Instructions for the task: The answer should be each line of the records that contains the word "QSALTQPPSVSGAPGQRVAISCTGSSANIGSRYGVHWYQQLPRTAPKLLIYGNNIRPSGVPDRFSGSQSGTSASLVITGLQPEDEADYFCQSRDTSLGVQVFGTGTKVTVL"; please copy them all.
*** Information shown ***
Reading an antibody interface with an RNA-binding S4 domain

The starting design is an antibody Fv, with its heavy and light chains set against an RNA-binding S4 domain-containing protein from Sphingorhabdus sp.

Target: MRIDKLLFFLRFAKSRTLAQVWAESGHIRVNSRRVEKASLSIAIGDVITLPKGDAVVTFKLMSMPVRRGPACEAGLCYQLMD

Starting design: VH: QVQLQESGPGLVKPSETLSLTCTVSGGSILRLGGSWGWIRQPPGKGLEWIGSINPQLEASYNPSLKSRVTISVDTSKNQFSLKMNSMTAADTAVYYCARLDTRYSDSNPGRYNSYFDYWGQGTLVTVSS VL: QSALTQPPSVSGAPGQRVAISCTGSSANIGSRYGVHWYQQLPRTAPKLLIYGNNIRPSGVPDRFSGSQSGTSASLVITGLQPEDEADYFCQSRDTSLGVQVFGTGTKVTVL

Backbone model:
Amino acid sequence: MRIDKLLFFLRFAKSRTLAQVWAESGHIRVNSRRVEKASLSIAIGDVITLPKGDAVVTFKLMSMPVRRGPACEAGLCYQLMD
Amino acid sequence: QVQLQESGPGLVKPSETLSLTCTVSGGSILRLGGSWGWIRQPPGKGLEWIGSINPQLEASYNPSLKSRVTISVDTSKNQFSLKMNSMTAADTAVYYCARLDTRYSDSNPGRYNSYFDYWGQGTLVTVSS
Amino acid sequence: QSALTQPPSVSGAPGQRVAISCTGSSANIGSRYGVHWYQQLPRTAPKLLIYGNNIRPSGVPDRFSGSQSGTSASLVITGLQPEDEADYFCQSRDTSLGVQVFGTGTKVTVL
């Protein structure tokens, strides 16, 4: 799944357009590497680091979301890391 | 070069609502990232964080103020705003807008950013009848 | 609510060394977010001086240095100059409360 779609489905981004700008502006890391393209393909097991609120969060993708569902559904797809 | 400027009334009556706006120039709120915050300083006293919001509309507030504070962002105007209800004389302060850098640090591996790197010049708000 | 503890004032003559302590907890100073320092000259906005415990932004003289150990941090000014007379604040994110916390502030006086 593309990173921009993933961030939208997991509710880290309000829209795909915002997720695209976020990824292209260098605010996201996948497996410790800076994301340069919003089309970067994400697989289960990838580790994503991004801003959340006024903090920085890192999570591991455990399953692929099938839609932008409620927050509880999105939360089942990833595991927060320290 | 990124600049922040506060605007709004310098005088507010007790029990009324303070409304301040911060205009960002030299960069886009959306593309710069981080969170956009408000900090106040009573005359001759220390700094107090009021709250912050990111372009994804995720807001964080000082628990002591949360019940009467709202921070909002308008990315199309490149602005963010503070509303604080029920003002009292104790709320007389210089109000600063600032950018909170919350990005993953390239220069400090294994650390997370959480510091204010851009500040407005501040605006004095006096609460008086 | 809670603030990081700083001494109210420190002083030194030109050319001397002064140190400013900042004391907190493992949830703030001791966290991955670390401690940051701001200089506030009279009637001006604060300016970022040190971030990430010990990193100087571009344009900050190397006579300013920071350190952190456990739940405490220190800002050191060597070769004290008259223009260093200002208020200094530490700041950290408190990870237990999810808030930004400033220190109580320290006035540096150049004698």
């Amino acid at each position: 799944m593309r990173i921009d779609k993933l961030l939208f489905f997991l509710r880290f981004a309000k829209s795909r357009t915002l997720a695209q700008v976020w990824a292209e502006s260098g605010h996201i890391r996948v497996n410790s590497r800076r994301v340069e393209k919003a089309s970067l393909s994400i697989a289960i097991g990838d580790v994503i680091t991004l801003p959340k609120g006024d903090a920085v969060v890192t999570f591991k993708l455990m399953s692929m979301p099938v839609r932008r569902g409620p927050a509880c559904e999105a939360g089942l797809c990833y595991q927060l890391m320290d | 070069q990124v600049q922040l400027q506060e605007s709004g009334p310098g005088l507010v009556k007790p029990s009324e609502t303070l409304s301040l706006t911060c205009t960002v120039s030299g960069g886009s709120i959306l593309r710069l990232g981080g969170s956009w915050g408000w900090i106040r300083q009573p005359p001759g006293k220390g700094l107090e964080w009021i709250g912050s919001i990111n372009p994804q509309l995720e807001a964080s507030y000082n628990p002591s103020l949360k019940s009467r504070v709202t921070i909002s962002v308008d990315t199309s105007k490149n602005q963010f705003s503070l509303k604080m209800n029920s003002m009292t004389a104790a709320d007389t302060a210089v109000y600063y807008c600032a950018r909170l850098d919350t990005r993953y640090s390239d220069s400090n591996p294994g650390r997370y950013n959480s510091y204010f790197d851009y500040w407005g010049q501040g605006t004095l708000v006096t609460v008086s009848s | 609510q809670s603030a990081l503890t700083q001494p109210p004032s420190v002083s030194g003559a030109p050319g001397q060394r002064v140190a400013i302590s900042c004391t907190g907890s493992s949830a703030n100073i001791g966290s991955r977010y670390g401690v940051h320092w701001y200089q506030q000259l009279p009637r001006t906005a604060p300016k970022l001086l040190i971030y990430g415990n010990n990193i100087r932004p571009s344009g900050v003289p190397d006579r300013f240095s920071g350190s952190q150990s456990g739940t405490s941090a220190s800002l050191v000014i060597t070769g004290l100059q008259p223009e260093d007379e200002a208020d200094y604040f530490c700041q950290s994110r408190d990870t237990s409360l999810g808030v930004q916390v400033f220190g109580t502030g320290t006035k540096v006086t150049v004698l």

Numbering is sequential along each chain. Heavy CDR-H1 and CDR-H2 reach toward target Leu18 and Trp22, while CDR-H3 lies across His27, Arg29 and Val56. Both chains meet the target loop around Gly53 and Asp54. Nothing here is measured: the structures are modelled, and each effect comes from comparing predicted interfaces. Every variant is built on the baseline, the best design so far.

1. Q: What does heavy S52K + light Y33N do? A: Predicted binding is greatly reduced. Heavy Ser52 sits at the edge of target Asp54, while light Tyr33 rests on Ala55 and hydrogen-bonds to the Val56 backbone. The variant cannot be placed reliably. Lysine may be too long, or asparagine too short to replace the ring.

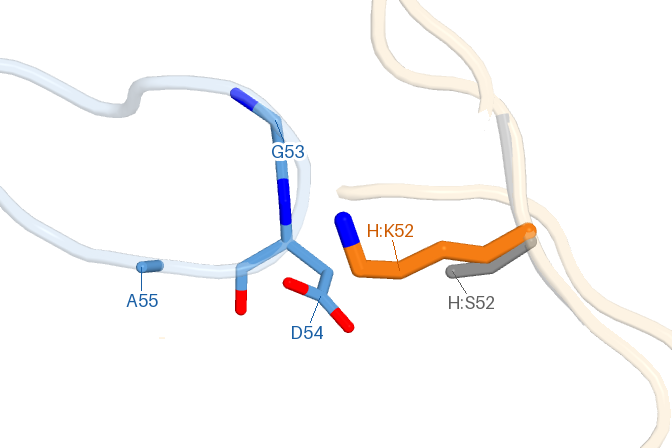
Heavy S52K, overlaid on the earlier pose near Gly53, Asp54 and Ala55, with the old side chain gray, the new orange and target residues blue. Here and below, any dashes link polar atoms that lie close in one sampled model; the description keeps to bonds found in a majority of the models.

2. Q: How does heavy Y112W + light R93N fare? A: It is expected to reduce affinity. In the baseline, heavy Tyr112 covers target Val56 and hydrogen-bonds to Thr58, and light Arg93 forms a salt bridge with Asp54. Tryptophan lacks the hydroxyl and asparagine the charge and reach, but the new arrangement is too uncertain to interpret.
***
Output:
Starting design: VH: QVQLQESGPGLVKPSETLSLTCTVSGGSILRLGGSWGWIRQPPGKGLEWIGSINPQLEASYNPSLKSRVTISVDTSKNQFSLKMNSMTAADTAVYYCARLDTRYSDSNPGRYNSYFDYWGQGTLVTVSS VL: QSALTQPPSVSGAPGQRVAISCTGSSANIGSRYGVHWYQQLPRTAPKLLIYGNNIRPSGVPDRFSGSQSGTSASLVITGLQPEDEADYFCQSRDTSLGVQVFGTGTKVTVL
Amino acid sequence: QSALTQPPSVSGAPGQRVAISCTGSSANIGSRYGVHWYQQLPRTAPKLLIYGNNIRPSGVPDRFSGSQSGTSASLVITGLQPEDEADYFCQSRDTSLGVQVFGTGTKVTVL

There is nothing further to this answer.